## [The problem]
Return, with both end lines included, exactly what the data below holds from the line with "F52->L, laid onto" through the line with "User: Binder V33, in", though not the pictures.

-- Extracted entries follows --

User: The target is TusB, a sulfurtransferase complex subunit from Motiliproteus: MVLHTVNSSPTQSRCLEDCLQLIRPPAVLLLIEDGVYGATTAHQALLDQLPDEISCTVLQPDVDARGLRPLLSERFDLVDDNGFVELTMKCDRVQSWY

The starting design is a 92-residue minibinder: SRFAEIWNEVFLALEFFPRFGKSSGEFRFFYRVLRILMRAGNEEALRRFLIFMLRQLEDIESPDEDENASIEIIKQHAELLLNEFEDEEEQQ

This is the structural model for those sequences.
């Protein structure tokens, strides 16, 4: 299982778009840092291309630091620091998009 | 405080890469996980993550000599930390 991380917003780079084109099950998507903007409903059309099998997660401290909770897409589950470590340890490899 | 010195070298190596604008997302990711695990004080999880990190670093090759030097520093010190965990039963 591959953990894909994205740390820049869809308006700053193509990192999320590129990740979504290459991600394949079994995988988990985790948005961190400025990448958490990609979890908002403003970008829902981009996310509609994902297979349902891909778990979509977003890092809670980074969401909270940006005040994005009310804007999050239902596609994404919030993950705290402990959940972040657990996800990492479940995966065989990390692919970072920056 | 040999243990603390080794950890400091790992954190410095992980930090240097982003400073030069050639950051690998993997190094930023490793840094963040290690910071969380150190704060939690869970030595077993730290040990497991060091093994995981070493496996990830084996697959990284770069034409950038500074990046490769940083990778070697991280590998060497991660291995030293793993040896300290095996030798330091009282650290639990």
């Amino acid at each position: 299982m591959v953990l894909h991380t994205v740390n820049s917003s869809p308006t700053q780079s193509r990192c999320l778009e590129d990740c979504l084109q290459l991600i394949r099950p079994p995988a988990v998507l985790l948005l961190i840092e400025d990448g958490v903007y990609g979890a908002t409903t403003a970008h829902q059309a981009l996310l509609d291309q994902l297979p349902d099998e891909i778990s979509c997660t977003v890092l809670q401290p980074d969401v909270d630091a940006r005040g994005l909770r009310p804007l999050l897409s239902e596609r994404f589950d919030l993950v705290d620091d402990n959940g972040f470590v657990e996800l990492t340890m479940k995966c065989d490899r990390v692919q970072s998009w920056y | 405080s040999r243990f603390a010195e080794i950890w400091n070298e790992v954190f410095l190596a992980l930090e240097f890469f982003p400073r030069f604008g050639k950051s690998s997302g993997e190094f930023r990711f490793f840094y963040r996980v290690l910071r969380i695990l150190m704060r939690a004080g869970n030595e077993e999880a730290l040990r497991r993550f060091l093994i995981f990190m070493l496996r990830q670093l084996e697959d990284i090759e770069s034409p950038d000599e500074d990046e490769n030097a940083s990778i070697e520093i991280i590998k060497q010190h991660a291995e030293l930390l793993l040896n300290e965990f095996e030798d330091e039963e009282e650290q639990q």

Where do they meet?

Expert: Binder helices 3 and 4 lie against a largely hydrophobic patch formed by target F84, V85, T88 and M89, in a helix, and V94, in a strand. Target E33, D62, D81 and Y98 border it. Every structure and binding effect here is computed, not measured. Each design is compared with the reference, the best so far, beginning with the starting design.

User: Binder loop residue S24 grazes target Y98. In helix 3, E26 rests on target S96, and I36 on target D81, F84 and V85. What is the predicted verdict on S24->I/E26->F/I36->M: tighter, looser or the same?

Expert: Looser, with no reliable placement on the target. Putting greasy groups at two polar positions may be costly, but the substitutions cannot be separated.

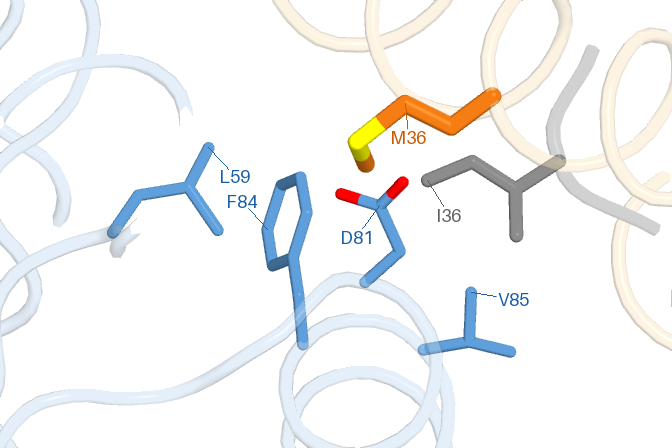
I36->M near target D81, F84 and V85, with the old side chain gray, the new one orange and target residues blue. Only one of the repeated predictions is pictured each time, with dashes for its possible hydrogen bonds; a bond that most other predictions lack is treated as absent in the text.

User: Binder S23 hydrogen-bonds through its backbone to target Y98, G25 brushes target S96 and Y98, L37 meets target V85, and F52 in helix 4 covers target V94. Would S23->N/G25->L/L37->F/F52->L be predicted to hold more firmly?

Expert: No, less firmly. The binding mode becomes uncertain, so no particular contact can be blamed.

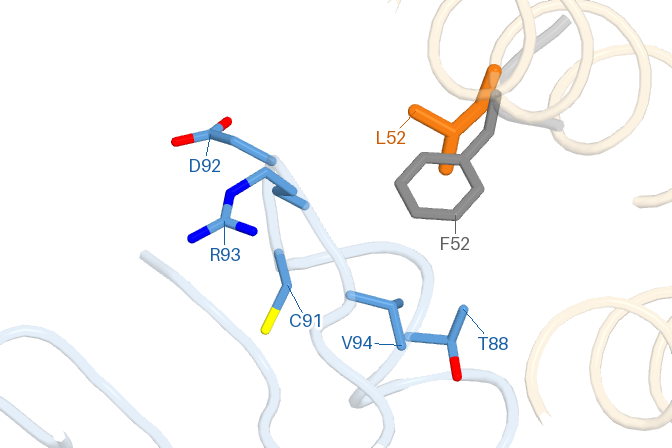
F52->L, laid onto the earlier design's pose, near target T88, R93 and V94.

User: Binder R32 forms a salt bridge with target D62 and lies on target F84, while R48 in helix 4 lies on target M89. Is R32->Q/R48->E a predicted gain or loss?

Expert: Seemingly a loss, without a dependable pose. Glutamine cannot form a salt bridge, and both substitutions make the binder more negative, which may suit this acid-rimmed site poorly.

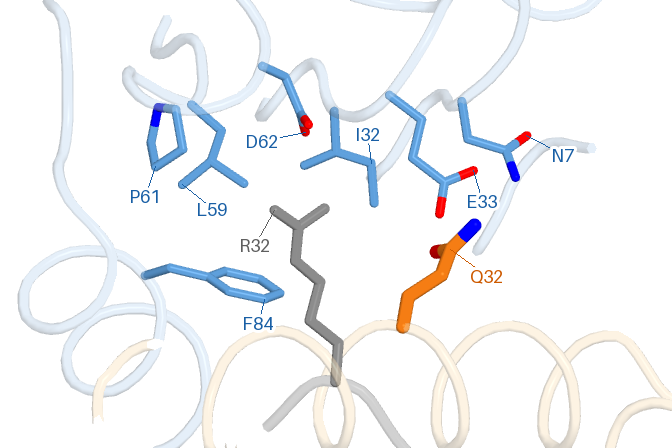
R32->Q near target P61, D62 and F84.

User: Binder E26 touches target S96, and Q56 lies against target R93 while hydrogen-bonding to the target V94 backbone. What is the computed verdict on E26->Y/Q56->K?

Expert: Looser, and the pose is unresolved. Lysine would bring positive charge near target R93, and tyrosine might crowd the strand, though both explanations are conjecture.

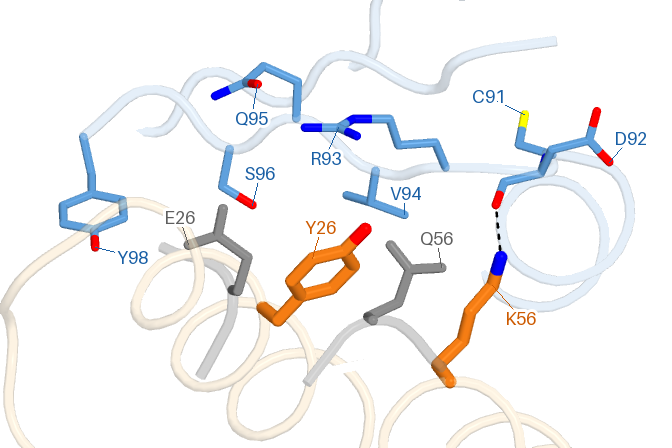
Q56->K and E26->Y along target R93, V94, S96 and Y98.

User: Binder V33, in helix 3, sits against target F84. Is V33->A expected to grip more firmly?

-- Extracted entries concluded --
-- Extracted entries follows --

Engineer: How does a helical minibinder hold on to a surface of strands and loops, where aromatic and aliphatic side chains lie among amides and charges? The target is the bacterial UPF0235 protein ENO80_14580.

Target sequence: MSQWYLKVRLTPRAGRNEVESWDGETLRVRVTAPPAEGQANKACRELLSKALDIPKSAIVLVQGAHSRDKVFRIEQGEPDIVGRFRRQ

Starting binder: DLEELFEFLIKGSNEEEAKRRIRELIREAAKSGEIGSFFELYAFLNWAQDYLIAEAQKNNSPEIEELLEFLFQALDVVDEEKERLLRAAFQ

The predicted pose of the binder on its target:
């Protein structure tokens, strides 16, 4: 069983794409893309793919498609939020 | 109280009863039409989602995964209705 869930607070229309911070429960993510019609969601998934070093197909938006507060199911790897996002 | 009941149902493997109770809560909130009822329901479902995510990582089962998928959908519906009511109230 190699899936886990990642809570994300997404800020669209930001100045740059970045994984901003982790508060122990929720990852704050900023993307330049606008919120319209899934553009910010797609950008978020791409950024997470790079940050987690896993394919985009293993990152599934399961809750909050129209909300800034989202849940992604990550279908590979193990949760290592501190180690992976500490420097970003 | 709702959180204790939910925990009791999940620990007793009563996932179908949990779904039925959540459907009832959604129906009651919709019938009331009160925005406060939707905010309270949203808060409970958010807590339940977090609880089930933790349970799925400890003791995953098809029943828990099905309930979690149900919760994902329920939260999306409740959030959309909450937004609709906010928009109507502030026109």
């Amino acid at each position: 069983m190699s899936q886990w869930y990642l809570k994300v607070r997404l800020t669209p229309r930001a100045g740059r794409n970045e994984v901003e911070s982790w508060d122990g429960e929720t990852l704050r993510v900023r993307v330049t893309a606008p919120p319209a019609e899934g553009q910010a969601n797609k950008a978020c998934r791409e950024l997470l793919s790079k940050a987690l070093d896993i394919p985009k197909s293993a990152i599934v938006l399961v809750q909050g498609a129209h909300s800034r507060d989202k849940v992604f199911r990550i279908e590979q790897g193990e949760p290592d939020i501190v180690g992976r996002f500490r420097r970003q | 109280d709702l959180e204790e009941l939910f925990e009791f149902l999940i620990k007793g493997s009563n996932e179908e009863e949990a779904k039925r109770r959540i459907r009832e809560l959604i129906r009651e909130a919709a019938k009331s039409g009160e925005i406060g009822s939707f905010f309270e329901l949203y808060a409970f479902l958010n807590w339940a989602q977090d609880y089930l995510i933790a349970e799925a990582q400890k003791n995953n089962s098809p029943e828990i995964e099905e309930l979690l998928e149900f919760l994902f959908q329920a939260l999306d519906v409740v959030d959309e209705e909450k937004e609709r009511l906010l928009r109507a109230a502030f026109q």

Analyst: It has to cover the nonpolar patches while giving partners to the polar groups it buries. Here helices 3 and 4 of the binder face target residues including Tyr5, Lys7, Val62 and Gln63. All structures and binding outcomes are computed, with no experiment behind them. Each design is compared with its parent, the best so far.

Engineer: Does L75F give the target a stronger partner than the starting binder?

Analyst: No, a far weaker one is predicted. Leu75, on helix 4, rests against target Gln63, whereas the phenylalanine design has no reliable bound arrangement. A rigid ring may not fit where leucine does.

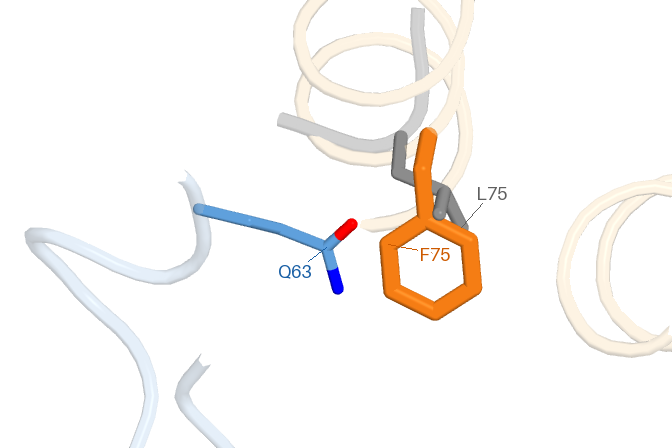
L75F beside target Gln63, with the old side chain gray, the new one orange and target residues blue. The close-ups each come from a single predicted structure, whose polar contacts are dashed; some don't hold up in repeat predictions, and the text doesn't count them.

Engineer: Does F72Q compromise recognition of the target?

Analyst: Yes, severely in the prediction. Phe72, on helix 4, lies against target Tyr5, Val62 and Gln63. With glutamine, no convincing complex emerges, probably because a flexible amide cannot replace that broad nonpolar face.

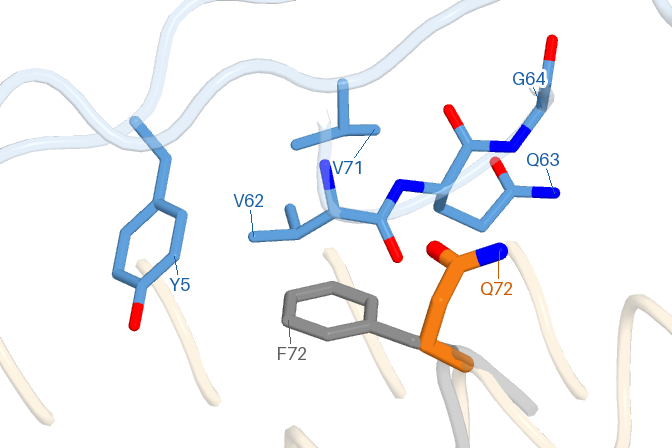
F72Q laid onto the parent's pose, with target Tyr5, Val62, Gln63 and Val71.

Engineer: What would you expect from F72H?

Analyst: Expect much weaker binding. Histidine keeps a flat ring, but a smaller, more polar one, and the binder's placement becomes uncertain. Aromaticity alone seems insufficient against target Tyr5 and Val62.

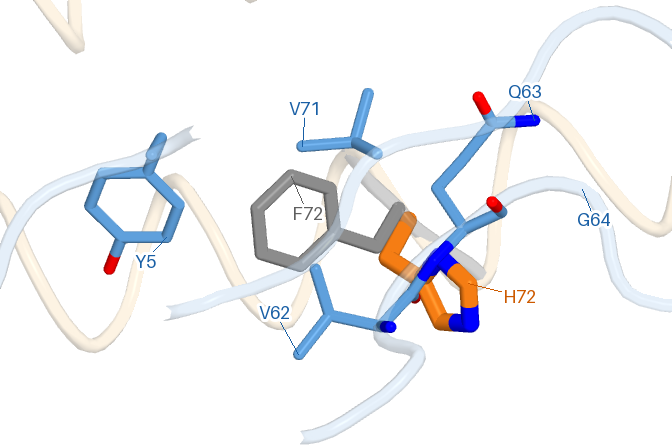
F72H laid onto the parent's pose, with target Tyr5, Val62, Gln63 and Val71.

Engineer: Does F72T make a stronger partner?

-- Extracted entries concluded --

## [Finished exercise]
F52->L, laid onto the earlier design's pose, near target T88, R93 and V94.

User: Binder R32 forms a salt bridge with target D62 and lies on target F84, while R48 in helix 4 lies on target M89. Is R32->Q/R48->E a predicted gain or loss?

Expert: Seemingly a loss, without a dependable pose. Glutamine cannot form a salt bridge, and both substitutions make the binder more negative, which may suit this acid-rimmed site poorly.

R32->Q near target P61, D62 and F84.

User: Binder E26 touches target S96, and Q56 lies against target R93 while hydrogen-bonding to the target V94 backbone. What is the computed verdict on E26->Y/Q56->K?

Expert: Looser, and the pose is unresolved. Lysine would bring positive charge near target R93, and tyrosine might crowd the strand, though both explanations are conjecture.

Q56->K and E26->Y along target R93, V94, S96 and Y98.

User: Binder V33, in helix 3, sits against target F84. Is V33->A expected to grip more firmly?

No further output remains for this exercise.